The term cyber security is extremely broad. It encompasses a spectrum of scenarios and activities starting with data and information security, which could simply be petty online theft by bored nerds or disgruntled former employees. It runs the gamut of full-blown cyber espionage affecting private companies or national bodies. At the end of the scale, it could take the form of government-led attacks on critical infrastructures, a scenario described by WEF – with somewhat uncharacteristic drama – as having the potential to produce “catastrophic consequences”.
There is no doubt that the US legislature is mindful of these consequences. The controversial proposal that Barack Obama should have a “kill switch” (conjuring up images of a Bond-style, big red button) that can turn off the country’s internet has again reared its ugly head. First mooted in the June 2010 Protecting Cyberspace as a National Asset Act, the kill switch is back on the agenda as legislators vow to reintroduce the bill to Congress later this year. Although the blogosphere is getting its knickers in a twist over this proposal, existing US statutes – specifically Section 706 of the Communications Act – already provides the executive branch with broad authority to take over communications networks.
It is also telling that, in the face of deep cuts across Whitehall, the UK’s home secretary Theresa May recently earmarked some £63m to counter cyber-crime over the next four years. The move came after a broader £650m cyber security fund was allocated last year in the government’s National Security Strategy.
Given the real and present danger posed by these threats, and the dynamic and distributed nature of the attacks, attention is now focused on how we can fight back. In this respect, it is instructive to look at the way in which the Conficker worm – one of the worst global cyber security problems of recent times – was defeated. This malware swept across the world at the end of 2008, resulting in at least seven million PCs becoming infected and turned into “zombies” controlled by the worm’s creator.
A new report by analysts Rendon Group, commissioned by the US Department of Homeland Security, provides valuable insight into the lessons learned in fighting this particular plague. Recognising the nature and scale of the problem, and the fact that no single company or agency could hope to beat it alone, a global Conficker Working Group was assembled from a wide consortium of tech industry players including security companies, Microsoft, The Internet Corporation for Assigned Names and Numbers, domain registry operators and researchers. Despite its somewhat on-the-hoof genesis, the group won praise for its “unprecedented act of co-ordination and collaboration”.

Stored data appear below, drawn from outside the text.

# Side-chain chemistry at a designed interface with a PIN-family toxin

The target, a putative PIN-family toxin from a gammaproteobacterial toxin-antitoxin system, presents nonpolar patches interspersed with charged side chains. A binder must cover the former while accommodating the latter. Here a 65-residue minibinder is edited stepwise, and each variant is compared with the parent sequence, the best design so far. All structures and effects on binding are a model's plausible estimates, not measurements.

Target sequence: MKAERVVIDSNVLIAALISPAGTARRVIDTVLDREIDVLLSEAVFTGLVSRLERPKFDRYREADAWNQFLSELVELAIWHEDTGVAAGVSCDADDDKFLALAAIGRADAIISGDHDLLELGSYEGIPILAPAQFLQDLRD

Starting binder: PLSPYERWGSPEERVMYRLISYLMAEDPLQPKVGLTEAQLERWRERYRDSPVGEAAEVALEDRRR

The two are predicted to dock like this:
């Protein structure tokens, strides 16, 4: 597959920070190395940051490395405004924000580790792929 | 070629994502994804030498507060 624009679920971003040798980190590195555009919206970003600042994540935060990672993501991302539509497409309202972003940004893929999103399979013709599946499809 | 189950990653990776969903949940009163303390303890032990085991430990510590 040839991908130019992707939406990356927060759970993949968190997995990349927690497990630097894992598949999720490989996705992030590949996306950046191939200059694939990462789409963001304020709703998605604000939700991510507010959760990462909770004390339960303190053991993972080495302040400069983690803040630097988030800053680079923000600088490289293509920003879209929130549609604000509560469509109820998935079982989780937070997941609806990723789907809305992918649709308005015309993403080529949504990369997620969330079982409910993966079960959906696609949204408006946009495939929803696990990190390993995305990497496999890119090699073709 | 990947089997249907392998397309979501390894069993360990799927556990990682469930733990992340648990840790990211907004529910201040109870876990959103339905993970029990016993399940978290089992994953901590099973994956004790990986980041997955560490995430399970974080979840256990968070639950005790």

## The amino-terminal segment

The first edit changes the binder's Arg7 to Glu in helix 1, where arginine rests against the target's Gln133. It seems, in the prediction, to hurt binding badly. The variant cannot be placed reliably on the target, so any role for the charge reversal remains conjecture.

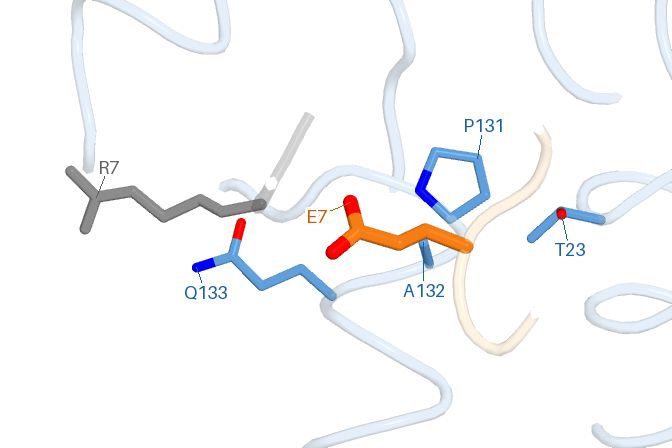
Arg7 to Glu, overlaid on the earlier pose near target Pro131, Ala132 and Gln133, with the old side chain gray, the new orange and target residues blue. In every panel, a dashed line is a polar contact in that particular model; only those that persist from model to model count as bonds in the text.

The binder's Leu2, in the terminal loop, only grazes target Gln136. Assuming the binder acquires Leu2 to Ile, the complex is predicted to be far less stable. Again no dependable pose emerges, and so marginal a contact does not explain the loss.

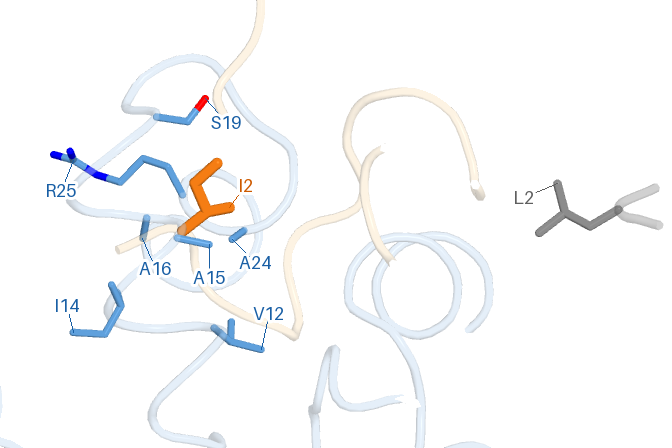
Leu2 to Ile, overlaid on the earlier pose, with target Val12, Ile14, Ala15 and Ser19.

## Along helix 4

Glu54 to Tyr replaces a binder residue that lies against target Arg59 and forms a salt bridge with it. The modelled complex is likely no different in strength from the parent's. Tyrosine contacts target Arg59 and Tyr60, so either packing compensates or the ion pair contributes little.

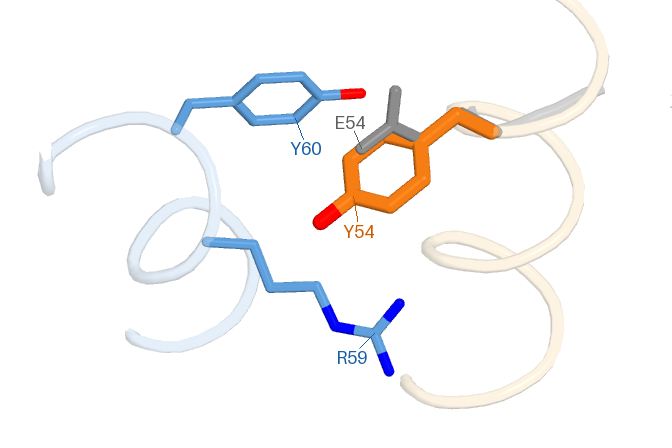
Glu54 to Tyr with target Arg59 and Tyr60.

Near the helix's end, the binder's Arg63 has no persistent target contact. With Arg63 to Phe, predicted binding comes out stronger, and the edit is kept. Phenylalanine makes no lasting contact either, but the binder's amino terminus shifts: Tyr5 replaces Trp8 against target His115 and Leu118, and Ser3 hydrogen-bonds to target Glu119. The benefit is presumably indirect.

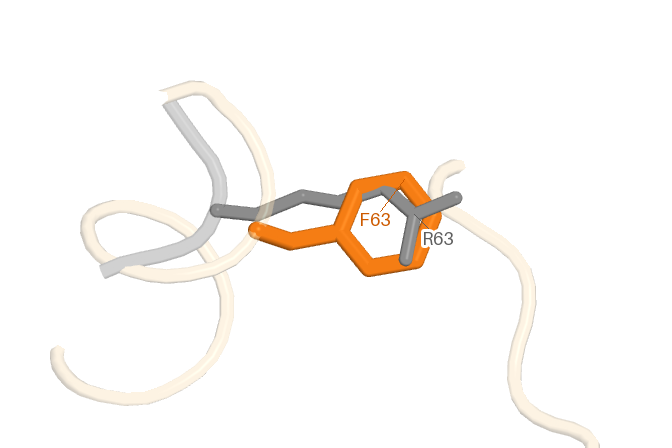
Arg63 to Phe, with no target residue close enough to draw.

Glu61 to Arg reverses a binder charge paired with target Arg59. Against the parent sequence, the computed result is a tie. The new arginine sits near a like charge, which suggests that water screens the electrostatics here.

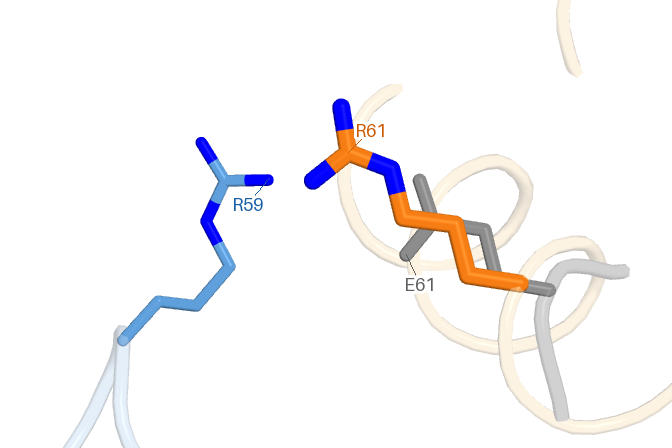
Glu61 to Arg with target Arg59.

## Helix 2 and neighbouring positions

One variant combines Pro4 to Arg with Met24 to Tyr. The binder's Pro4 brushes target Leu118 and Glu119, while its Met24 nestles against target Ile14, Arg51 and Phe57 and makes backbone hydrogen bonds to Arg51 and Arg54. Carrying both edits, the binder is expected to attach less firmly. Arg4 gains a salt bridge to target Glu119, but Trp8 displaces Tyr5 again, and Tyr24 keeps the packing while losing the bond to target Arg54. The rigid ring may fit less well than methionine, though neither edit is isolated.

That is exactly the blend of speed, pragmatism and skill that should be used to fight cyber threats in the future. The menace is orchestrated, global and dynamic – so it is essential the responses at corporate, national and international levels are equally robust. For companies and countries alike, this will take expertise, constant vigilance and the joining-up of technical solutions with effective policies and processes. The new battlefields may be virtual, but there is nothing intangible about the damage that can be inflicted by cyber criminals in the real world.